Culture jokes
The American salute starts with your hand facing flat towards the ground on your head.
The British salute starts with your hand against your head just like the American salute.
The French salute starts with your hands in the air.
The Saudi salute starts with you being bent over with a camel tongue in your ass.
What do you call a fat Chinese man?
A double chinkey.
What is the biggest disrespect to send a box of tea bags to Africa?
Why do Chinese people hate Christmas? Because they make the toys.
What do you call an Asian telephone?
Ling Ling.
Memes
What tree is every emo kid trying to find?
The hanging tree.
Do not be racist; be like Mario. He's an Italian plumber, who was made by the Japanese, speaks English, looks like a Mexican, jumps like a black man, and grabs coins like a Jew!
What do you call a disabled Arab?
Artoo-Detoo (R2-D2).
What's the difference between a black and a white fairy tale? White begins, "Once upon a time..." Black begins, "Y'all mutherfuckers ain't gonna believe dis shit."
Satanism is such an ugly word. I prefer the term, "red skin appreciation."
POV there’s a school shooting.
American: First time, European?
European: Yeah, you American?
American: No, not my first time.
Q: Why aren't there any Walmarts in Afghanistan?

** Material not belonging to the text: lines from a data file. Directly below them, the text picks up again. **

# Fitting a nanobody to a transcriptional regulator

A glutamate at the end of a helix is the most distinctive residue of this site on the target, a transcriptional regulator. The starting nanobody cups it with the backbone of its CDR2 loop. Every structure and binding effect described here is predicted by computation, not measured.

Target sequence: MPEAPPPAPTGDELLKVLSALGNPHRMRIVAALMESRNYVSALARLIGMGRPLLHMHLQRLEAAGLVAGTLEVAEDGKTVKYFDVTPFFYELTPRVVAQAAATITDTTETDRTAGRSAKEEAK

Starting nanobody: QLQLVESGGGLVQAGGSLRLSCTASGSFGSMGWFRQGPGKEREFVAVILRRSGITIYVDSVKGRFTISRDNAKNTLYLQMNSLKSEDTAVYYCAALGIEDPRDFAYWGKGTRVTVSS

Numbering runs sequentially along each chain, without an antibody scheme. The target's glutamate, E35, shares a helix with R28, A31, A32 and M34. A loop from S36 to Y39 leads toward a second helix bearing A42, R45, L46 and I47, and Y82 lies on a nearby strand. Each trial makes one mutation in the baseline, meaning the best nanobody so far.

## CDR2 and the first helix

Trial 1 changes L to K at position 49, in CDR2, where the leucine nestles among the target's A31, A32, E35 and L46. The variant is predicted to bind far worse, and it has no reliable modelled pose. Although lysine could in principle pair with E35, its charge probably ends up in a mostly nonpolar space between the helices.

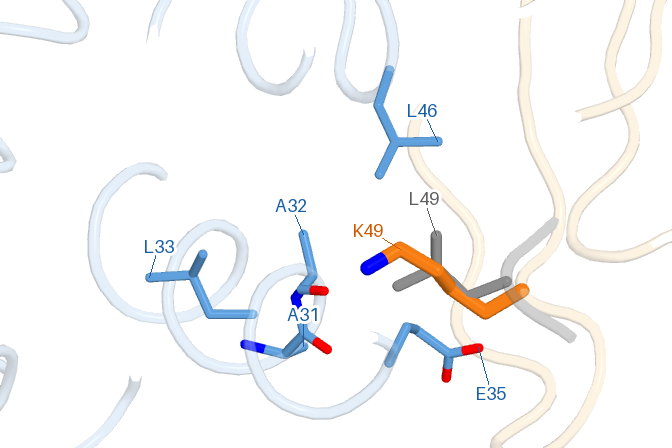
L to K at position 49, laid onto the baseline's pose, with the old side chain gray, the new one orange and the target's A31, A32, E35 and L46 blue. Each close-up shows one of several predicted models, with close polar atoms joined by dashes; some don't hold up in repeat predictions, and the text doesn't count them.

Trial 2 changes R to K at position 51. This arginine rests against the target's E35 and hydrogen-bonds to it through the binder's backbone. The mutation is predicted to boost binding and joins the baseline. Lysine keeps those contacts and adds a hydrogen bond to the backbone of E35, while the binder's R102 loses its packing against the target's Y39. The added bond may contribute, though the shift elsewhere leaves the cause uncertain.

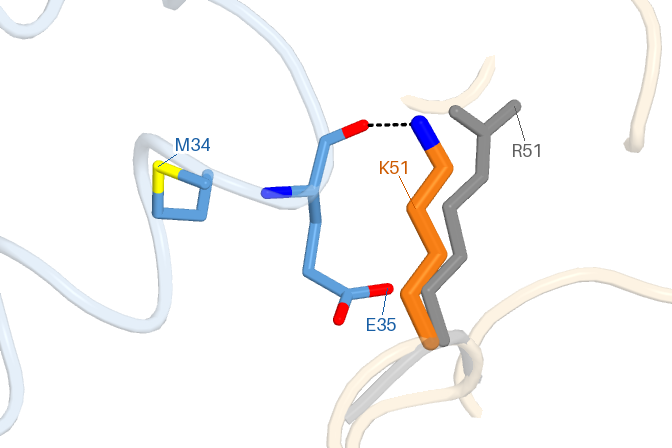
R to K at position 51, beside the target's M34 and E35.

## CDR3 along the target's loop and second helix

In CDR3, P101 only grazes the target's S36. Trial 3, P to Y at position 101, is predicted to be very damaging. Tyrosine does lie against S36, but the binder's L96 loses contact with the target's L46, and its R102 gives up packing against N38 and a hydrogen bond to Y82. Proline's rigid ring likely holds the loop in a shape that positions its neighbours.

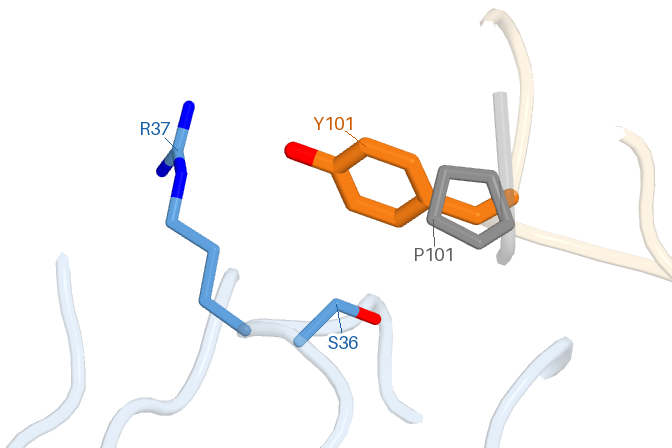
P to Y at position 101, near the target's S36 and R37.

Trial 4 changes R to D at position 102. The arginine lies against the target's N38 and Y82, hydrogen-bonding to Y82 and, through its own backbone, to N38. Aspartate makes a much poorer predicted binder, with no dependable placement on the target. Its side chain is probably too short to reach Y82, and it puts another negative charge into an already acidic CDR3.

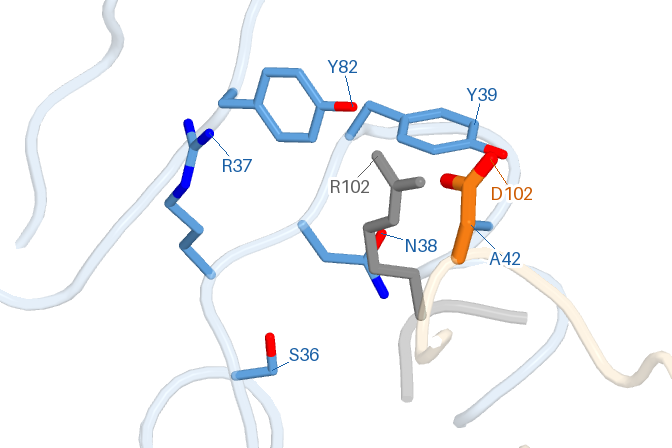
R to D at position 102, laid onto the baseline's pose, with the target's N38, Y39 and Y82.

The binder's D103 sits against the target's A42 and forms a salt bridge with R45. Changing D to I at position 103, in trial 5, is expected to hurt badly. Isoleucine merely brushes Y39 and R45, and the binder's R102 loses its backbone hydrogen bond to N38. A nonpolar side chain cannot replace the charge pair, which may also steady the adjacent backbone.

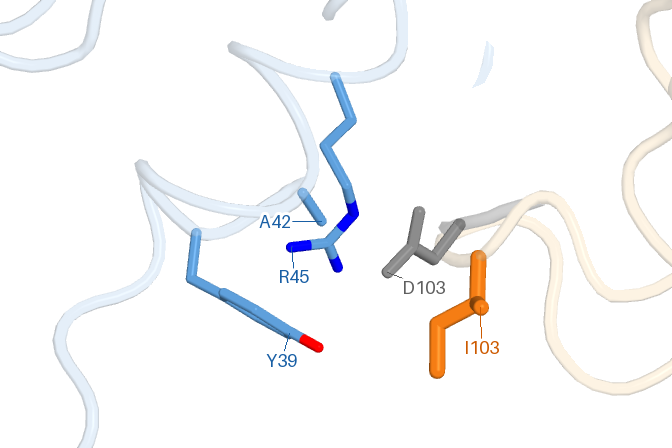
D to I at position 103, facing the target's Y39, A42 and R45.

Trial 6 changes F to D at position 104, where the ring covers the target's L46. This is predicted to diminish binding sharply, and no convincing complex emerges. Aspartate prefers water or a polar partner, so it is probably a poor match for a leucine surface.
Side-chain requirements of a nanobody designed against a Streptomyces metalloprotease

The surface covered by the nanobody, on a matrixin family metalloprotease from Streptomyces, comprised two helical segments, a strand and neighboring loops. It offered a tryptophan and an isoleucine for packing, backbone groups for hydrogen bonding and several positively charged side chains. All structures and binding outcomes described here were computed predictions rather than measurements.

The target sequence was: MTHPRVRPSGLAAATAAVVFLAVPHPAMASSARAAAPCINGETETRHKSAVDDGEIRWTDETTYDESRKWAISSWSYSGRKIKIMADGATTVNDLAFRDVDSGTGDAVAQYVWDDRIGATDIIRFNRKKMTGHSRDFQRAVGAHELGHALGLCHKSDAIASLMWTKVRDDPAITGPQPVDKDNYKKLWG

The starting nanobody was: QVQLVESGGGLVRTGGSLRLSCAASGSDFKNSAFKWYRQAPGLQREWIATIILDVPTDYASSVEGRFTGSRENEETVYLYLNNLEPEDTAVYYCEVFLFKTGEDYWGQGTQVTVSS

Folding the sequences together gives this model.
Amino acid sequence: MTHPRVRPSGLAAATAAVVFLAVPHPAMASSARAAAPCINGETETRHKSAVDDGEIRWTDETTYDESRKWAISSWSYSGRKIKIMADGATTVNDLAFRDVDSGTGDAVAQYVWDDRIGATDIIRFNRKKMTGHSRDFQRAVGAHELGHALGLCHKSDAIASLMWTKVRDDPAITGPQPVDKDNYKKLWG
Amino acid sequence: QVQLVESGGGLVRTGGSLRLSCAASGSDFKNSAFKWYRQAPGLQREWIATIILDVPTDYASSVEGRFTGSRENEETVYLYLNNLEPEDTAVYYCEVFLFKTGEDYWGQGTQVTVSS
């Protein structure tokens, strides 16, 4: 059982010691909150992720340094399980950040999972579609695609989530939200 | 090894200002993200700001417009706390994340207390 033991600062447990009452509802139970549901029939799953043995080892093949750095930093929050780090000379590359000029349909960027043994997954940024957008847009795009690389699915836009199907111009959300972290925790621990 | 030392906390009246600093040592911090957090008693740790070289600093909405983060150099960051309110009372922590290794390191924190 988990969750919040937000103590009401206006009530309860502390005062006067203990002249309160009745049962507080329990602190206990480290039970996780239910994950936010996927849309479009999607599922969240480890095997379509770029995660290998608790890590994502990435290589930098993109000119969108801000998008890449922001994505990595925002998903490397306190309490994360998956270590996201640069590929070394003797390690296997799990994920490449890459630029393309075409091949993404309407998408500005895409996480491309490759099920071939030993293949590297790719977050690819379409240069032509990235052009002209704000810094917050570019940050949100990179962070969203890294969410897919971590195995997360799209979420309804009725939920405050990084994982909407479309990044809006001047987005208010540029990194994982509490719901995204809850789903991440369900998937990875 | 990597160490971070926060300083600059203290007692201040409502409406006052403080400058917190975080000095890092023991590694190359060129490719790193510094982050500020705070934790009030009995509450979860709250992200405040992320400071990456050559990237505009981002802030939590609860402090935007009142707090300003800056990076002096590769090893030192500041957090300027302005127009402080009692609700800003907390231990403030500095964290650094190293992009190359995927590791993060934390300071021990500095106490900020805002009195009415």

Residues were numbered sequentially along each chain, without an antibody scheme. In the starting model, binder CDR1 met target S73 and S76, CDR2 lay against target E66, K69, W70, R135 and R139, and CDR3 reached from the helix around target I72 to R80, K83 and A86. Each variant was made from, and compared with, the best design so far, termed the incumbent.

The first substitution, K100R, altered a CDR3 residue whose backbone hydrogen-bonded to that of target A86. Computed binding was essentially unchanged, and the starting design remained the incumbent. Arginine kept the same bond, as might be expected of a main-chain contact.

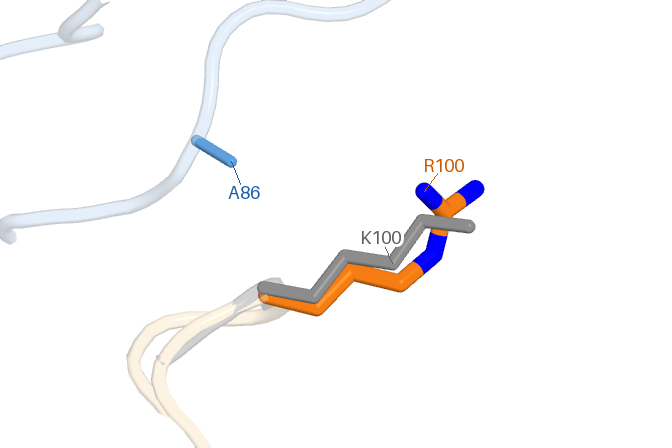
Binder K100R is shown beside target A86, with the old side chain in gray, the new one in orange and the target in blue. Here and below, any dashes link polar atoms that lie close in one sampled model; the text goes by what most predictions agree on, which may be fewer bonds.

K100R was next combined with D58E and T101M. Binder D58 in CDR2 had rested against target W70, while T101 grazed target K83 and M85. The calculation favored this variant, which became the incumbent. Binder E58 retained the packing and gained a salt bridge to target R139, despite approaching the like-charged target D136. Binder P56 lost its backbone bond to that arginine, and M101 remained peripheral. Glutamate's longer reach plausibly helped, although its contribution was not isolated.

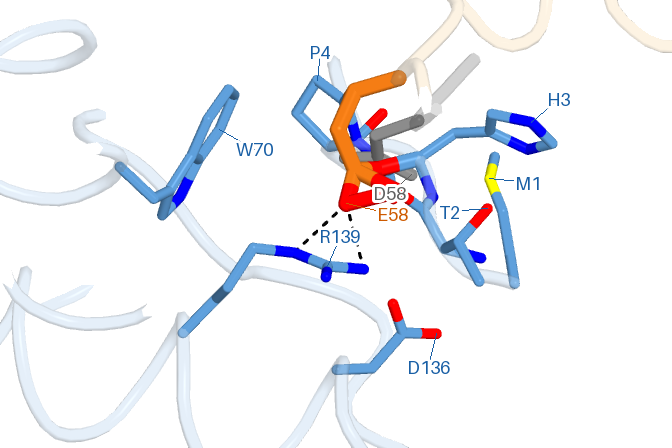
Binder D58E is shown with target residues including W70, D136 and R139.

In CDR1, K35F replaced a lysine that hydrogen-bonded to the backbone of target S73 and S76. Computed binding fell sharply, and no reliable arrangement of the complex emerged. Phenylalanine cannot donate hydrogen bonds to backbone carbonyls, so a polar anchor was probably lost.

A: Because there's a Target on every corner.
What’s the best part about fucking an emo chick?... she's limited edition.
What do you call the wife of a hippie? A Mississippi.
What do you call an LGBTQ person getting grilled? LGBBQ.
What do you call a rich Chinese person? Cha-ching!
Ask Siri what rich North Koreans are there.
Siri: "I could not find anything for this question."
What's a Mexican's favorite insect? A grasshopper.
What is the difference between a Mexican maid and a Jewish maid?
One of them won’t clean the oven.
What does the + sign stand for in LGBTQ+?
It’s the premium version of gay.
I love all races, even the bad ones.